**Goal of the exercise**. Take every line of the material below that includes the string "cupredoxin" and copy it out.

**Dataset**.
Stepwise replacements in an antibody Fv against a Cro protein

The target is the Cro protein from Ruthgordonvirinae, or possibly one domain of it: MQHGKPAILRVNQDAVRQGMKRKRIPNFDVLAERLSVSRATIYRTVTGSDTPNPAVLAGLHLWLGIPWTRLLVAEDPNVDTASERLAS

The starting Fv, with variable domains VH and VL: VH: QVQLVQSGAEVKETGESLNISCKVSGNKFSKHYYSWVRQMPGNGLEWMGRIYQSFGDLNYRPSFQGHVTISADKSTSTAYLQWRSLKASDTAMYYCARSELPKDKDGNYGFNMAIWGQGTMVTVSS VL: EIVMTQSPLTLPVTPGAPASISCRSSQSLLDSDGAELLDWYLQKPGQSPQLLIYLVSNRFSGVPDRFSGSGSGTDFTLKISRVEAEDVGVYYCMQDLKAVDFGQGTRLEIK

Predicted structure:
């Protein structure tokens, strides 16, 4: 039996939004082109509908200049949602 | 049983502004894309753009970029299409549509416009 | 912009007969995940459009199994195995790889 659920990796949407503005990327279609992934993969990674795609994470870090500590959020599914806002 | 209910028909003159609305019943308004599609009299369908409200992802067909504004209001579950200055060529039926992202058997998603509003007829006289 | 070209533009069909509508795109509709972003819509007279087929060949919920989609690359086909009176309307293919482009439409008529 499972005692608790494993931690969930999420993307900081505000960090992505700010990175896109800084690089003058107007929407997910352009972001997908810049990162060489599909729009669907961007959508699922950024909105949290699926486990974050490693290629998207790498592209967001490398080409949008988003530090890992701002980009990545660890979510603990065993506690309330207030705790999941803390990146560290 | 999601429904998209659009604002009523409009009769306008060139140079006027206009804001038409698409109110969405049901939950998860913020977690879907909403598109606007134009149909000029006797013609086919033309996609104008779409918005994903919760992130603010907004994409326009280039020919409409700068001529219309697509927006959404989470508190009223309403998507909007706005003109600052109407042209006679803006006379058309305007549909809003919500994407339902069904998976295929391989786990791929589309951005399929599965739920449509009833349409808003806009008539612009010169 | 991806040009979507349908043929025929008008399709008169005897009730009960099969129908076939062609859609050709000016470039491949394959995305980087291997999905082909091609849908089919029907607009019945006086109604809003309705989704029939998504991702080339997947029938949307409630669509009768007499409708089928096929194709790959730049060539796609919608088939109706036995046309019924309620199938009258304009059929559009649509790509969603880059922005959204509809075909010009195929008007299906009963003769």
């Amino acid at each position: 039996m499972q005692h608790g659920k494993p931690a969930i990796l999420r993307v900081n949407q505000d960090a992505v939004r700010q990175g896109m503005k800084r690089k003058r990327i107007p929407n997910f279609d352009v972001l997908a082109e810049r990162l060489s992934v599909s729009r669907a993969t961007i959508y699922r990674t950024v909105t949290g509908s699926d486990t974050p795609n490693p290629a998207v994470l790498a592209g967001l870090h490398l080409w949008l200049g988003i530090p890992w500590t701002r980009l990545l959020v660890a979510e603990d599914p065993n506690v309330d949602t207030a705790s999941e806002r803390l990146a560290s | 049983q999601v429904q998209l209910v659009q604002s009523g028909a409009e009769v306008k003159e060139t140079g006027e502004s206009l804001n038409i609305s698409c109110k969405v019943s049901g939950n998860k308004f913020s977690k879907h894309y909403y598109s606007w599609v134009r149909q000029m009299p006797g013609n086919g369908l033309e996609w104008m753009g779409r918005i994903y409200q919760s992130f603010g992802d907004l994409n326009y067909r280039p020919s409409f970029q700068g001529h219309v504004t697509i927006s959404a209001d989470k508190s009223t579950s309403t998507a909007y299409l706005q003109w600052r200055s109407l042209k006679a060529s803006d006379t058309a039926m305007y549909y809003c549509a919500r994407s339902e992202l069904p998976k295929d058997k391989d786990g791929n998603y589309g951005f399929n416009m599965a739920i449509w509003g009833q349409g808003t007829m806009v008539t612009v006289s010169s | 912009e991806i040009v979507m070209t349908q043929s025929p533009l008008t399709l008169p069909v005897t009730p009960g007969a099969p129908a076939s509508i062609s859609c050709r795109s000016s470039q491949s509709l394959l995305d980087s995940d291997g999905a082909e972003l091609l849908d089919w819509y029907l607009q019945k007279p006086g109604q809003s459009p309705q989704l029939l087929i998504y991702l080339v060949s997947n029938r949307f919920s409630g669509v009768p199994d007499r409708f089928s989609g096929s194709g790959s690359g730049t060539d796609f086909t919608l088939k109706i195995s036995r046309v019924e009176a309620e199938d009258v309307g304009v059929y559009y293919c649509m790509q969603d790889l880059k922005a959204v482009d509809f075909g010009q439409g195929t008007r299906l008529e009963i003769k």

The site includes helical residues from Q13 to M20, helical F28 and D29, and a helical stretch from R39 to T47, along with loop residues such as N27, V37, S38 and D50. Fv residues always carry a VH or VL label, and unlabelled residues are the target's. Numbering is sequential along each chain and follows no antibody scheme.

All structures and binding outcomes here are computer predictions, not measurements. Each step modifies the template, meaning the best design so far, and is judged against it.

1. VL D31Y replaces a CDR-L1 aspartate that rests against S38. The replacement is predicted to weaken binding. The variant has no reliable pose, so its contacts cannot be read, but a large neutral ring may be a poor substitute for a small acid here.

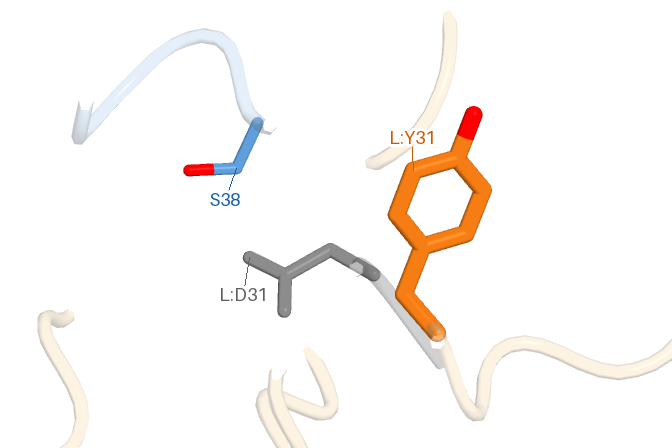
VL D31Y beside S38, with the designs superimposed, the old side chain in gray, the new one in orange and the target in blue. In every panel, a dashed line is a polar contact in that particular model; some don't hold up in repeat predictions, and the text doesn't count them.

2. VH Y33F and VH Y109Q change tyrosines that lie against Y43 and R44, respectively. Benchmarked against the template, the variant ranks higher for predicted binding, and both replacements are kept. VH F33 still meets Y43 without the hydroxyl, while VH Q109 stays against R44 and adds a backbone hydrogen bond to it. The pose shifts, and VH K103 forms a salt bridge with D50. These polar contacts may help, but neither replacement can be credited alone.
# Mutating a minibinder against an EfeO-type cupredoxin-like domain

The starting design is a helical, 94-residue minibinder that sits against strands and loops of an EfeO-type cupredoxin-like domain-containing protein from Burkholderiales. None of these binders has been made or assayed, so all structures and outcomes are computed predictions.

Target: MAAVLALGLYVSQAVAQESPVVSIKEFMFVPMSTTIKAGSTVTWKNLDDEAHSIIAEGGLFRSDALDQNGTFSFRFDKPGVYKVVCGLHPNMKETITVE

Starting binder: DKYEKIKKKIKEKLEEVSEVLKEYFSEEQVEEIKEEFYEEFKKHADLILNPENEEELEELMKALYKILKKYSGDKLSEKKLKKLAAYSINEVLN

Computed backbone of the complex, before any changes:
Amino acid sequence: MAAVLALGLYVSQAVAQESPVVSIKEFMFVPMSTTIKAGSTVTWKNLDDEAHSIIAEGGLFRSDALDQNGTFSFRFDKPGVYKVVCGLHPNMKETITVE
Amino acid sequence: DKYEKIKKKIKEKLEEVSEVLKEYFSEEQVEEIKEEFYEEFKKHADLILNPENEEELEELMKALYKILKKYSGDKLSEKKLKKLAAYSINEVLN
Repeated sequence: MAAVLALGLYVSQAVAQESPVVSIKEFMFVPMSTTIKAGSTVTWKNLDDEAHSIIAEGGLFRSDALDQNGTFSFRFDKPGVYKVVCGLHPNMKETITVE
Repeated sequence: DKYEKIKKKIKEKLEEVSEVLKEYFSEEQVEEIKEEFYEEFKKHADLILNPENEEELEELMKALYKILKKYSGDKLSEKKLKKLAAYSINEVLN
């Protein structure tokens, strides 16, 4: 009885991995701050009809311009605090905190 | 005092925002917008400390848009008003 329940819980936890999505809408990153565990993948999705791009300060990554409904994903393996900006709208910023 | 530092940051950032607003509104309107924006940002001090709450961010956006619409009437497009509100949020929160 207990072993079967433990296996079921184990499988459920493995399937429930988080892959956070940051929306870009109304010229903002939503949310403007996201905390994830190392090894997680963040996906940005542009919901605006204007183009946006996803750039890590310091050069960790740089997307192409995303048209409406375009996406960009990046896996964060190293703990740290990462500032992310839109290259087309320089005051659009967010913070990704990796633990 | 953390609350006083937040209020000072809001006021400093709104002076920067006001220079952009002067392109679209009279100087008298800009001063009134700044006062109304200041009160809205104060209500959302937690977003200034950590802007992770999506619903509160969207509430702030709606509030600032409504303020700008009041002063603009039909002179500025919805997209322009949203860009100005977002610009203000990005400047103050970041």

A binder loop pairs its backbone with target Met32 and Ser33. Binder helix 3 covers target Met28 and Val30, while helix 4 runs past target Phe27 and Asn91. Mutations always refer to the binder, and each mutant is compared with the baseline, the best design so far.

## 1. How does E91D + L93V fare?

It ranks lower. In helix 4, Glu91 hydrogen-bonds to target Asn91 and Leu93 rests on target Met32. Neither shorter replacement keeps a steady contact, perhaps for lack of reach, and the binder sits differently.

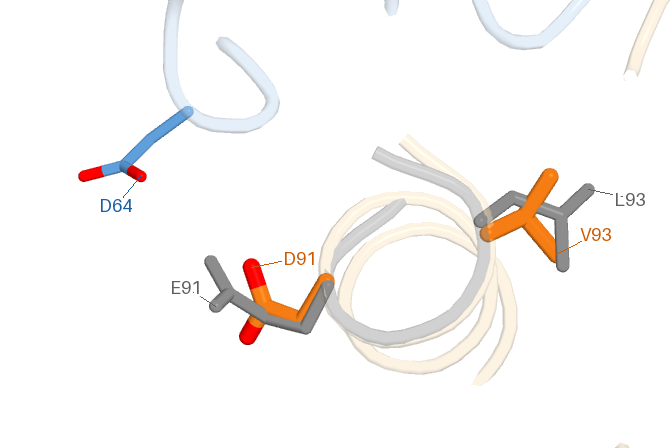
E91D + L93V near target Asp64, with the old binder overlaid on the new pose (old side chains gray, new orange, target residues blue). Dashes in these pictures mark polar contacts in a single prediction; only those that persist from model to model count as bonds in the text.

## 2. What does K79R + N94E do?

**Your response**.
# Mutating a minibinder against an EfeO-type cupredoxin-like domain
The starting design is a helical, 94-residue minibinder that sits against strands and loops of an EfeO-type cupredoxin-like domain-containing protein from Burkholderiales. None of these binders has been made or assayed, so all structures and outcomes are computed predictions.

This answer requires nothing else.